Saat itu saya sedang magang. Status saya masih menjadi wartawan muda di koran amat kecil di Samarinda: Mimbar Masyarakat. Sepuluh wartawan dari berbagai daerah terpilih untuk magang di media besar di Jakarta.
Selama magang, di malam hari kami mengikuti pendidikan teori jurnalisme di ruang kelas LP3ES di Jalan Jambu. Siang hari dimagangkan berdasar hasil undian.
Saya beruntung dapat undian sesuai dengan doa saya: di TEMPO. Media idola sejak didirikannya lima tahun sebelumnya.

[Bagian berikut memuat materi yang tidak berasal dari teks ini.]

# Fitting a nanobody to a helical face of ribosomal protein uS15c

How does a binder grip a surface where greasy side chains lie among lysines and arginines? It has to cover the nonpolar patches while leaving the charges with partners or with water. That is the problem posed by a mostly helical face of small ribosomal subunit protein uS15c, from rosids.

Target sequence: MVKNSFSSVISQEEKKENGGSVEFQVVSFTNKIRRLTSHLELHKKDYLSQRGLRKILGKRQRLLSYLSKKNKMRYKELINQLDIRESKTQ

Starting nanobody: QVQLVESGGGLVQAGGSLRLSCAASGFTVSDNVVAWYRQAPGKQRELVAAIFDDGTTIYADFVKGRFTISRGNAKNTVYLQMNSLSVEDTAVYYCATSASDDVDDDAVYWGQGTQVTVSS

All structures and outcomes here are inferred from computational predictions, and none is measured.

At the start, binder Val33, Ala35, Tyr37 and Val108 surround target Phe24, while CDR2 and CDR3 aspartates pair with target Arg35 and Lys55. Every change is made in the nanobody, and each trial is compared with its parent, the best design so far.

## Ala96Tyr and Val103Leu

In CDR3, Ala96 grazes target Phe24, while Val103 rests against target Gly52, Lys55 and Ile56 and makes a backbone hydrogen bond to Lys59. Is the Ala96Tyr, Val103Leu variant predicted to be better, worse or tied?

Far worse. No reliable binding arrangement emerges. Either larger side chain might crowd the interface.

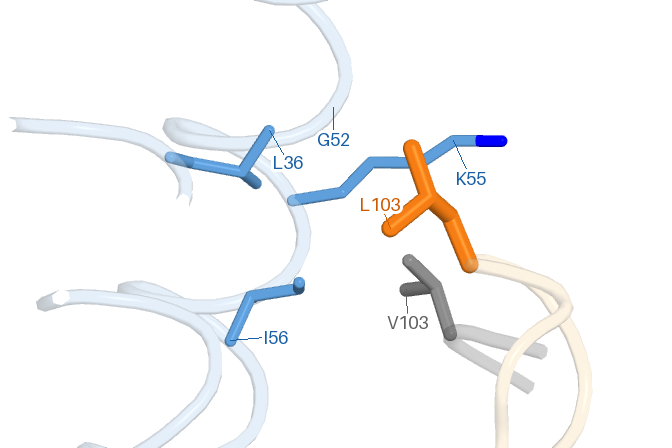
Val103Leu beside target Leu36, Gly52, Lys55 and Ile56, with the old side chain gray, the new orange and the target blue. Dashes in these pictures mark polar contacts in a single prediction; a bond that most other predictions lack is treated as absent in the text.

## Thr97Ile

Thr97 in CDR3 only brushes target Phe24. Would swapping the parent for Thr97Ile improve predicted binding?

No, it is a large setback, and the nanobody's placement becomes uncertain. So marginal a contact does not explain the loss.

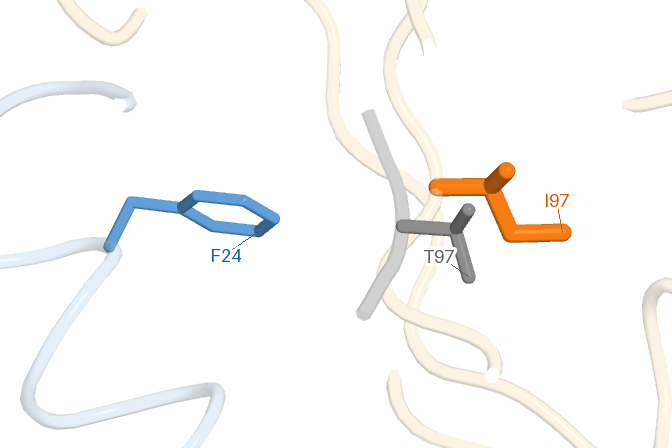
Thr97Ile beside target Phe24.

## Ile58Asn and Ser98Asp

Doa cadangan saya: bisa magang di Kompas. Sedang doa tolak balak saya: jangan sampai dapat tempat magang di Pos Kota --maafkan saya Pak Harmoko.
Tempat magang akan mewarnai perjalanan jurnalistik seseorang. Saya merasa sangat diwarnai oleh TEMPO. Oleh tokoh-tokohnya. Salah satunya Fikri Jufri. Jabatannya: redaktur pelaksana, satu tingkat di bawah pemimpin redaksi.
Tempat magang saya di TEMPO berada di sosoran belakang. Emperan lantai atas. Di situlah para wartawan TEMPO bekerja. Di meja-meja yang di atasnya terlihat mesin tik --lupa mereknya.
Saya boleh belajar mengetik berita di meja mana saja yang kosong. Kemarin saya ingat-ingat siapa saja wartawan yang bekerja di situ. Setiap yang saya ingat sudah meninggal dunia. Mungkin tinggal Syahril Wahab yang masih hidup --sudah lama ia berhenti dari TEMPO.
Para redaktur TEMPO bekerja di satu ruang berpintu di sebelah sosoran itu.
Selama tiga bulan magang di TEMPO rasanya saya hanya sekali masuk ke ruang itu. Itu pun karena dipanggil seorang redaktur. Gara-garanya: tulisan saya yang tidak lengkap. Saya lupa mencatat keterangan sumber berita yang saya wawancara: ia lulusan universitas apa. Saya hanya menyebutkan Amerika.
Saya akan ingat nama redaktur itu seumur hidup: Zen Umar Purba. Ia bantu saya agar saya ingat. Sampai ia menyebut banyak nama universitas terkemuka di Amerika. Tapi saya tetap tidak ingat yang mana. Saya harus kembali ke sumber berita tersebut. Naik bus kota. Ganti dua kali. Hanya untuk bertanya nama universitas. Belum ada HP saat itu. Juga belum lazim menghubungi sumber berita lewat telepon.
Selama magang itu saya hanya kenal nama-nama para redaktur TEMPO lewat nama besarnya di majalah. Saya tidak berani memperkenalkan diri kepada mereka. Saya merasa mereka itu para dewa.
Lantai bawah bangunan bekas toko itu untuk bagian pemasaran, iklan, dan keuangan. Saya sama sekali tidak pernah ke ruang yang di bawah itu.